Numerical Investigation of 3D Flow around Two Tandem Cylinders

Abstract

Circular cylinders in tandem arrangement are frequently encountered in marine applications, for example as dual pipelines and dual risers. Complex flows arise around tandem cylinders, inducing large fluctuating forces on them. In this study, 3D flow around two tandem circular cylinders is numerically simulated using Large Eddy Simulations (LES) with Smagorinsky subgrid scale model: through the open-source code OpenFOAM. The cylinders are immersed in an infinite fluid and a steady current at intermediate subcritical Reynolds number (Re = 1.31 x 104 ). The center-to-center spacing between the cylinders is 5 diameters (S/D=5). The results are presented through the vorticity distribution, the mean velocity distributions, the root-mean-square (RMS) pressure distribution and the time series of the drag- and the lift coefficients. Special attention is given to explaining the physics of the flow in the spacing region.
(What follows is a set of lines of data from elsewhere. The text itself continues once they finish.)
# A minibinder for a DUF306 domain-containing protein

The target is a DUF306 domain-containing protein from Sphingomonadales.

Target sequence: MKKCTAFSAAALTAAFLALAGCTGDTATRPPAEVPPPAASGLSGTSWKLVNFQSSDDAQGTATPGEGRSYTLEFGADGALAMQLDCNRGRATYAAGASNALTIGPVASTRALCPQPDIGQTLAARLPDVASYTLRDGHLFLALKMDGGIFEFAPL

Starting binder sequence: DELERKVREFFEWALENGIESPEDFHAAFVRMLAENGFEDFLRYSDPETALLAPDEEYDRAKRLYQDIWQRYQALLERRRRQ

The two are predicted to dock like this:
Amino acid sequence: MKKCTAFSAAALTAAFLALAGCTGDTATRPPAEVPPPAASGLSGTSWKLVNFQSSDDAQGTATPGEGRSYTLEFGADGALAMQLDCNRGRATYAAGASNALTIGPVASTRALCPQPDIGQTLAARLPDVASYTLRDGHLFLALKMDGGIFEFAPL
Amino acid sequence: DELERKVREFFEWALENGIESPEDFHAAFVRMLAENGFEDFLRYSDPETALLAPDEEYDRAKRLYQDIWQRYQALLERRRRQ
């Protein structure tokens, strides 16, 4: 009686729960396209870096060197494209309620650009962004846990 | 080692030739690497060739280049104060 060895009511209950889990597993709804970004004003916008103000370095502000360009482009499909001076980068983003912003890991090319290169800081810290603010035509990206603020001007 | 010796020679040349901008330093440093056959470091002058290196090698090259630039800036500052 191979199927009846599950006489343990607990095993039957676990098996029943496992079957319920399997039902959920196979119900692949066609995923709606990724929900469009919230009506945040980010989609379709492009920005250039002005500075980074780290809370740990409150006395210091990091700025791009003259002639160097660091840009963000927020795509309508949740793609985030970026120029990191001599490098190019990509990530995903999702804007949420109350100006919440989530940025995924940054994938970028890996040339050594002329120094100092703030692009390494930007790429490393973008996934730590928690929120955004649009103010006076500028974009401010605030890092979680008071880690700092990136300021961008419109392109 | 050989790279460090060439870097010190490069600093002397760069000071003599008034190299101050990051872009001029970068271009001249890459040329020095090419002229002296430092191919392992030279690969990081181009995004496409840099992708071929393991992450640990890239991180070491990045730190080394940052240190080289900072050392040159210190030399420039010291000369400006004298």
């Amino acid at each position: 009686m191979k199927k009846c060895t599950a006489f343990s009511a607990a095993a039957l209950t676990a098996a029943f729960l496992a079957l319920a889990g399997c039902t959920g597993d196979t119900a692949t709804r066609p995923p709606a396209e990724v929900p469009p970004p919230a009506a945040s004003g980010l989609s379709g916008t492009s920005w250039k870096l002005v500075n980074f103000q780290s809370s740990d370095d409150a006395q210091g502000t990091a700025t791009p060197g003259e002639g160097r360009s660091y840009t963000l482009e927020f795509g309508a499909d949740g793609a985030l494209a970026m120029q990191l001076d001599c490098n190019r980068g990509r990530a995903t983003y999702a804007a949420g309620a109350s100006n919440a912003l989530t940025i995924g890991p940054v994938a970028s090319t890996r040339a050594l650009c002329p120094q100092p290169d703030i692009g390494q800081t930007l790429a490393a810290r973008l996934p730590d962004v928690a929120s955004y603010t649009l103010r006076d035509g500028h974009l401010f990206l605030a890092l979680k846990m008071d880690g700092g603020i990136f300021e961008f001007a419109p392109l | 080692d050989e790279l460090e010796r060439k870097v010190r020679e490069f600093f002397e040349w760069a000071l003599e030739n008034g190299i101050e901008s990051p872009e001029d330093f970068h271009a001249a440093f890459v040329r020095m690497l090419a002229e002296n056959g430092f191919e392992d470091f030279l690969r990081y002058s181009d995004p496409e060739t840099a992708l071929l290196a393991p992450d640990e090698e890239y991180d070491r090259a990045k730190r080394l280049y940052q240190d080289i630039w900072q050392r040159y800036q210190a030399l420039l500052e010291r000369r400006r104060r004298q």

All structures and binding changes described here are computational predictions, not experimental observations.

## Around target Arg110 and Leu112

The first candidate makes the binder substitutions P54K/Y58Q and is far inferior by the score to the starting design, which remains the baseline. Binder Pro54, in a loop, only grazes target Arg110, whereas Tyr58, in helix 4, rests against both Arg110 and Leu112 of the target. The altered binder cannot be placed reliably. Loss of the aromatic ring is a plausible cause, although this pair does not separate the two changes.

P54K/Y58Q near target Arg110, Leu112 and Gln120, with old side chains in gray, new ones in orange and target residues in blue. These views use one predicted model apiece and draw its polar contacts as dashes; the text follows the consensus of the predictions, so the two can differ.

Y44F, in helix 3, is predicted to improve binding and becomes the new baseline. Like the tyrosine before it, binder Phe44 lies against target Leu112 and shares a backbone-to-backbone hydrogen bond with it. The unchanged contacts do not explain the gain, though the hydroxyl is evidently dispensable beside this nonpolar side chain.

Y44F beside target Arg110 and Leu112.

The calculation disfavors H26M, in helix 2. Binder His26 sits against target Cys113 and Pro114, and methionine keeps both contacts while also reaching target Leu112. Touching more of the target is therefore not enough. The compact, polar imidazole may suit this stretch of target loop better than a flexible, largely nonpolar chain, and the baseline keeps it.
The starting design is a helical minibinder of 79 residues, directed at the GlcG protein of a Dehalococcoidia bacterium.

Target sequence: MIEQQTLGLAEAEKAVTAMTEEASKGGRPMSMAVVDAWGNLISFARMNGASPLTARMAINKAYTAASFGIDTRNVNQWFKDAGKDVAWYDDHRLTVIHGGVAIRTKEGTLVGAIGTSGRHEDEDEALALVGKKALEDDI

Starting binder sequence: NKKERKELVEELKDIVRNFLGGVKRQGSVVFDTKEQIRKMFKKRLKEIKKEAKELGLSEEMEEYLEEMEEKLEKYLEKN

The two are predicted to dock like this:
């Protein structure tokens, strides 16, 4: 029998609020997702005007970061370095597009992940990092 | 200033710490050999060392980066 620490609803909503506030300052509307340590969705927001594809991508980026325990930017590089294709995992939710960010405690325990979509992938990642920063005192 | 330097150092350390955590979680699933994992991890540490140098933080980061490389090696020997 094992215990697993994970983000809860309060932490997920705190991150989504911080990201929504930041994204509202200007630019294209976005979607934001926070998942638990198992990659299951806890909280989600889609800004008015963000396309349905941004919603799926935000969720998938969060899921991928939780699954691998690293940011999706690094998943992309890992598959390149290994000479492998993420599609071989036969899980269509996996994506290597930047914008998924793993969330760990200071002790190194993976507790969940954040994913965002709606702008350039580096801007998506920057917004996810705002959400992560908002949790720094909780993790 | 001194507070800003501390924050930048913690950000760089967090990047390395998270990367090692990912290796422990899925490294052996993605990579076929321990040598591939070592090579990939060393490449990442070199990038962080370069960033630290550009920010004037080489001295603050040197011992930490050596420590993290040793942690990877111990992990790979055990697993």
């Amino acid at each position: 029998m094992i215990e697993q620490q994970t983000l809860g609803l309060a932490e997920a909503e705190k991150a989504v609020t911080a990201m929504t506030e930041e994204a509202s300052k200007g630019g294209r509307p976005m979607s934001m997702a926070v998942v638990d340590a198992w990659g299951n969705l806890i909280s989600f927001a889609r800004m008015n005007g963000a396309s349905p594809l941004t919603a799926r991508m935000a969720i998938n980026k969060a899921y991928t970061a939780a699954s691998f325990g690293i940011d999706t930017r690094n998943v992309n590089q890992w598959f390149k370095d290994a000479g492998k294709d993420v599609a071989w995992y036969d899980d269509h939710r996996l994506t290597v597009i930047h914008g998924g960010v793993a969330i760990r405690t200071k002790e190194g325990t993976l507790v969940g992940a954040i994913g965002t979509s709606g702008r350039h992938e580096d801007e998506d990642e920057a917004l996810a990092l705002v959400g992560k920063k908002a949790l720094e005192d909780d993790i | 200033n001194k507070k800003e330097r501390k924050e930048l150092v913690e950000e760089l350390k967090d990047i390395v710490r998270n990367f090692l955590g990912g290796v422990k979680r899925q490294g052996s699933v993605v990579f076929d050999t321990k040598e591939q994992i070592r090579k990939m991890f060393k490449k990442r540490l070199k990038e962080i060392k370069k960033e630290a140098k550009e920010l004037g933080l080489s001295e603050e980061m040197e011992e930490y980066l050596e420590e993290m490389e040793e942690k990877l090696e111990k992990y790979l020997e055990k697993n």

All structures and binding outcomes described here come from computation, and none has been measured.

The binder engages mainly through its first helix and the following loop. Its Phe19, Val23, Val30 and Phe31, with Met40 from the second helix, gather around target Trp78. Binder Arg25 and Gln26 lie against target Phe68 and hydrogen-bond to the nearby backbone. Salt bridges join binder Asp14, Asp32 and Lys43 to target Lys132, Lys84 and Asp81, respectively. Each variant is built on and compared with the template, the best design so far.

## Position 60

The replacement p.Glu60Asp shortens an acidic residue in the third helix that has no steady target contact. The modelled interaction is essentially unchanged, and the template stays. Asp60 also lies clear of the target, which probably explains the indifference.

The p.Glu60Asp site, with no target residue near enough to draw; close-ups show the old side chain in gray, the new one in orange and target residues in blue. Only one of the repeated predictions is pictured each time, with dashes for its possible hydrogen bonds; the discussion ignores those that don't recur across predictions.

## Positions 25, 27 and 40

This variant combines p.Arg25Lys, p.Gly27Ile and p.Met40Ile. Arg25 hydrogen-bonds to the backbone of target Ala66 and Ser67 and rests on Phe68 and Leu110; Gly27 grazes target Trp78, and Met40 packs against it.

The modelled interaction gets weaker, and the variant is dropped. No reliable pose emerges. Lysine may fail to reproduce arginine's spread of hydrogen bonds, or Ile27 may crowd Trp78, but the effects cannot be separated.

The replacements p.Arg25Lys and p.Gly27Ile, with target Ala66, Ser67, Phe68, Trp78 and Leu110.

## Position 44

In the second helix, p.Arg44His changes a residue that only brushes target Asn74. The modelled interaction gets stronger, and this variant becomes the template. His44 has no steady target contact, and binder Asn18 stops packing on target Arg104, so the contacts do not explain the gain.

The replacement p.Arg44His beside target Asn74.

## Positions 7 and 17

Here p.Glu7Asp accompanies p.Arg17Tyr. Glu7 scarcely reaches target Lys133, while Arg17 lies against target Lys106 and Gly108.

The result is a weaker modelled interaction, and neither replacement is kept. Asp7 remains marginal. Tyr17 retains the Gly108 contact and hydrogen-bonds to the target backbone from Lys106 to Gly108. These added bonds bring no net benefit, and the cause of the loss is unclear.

Surface streamlines are used to visualize the flow separation on both cylinders and the impingement location on the downstream cylinder. This representation has, to the knowledge of these authors, not been published before. The results of the drag and lift coefficients and the RMS pressure coefficient are compared with the previously published experimental measurements and comparable numerical simulations. A good agreement with previous research is accomplished. The flow for the given spacing proved to be in the coshedding regime, where the vortices form and shed behind the upstream cylinder: and impinge the downstream cylinder. Synchronized with the impingement, the vortices are shed behind the downstream cylinder.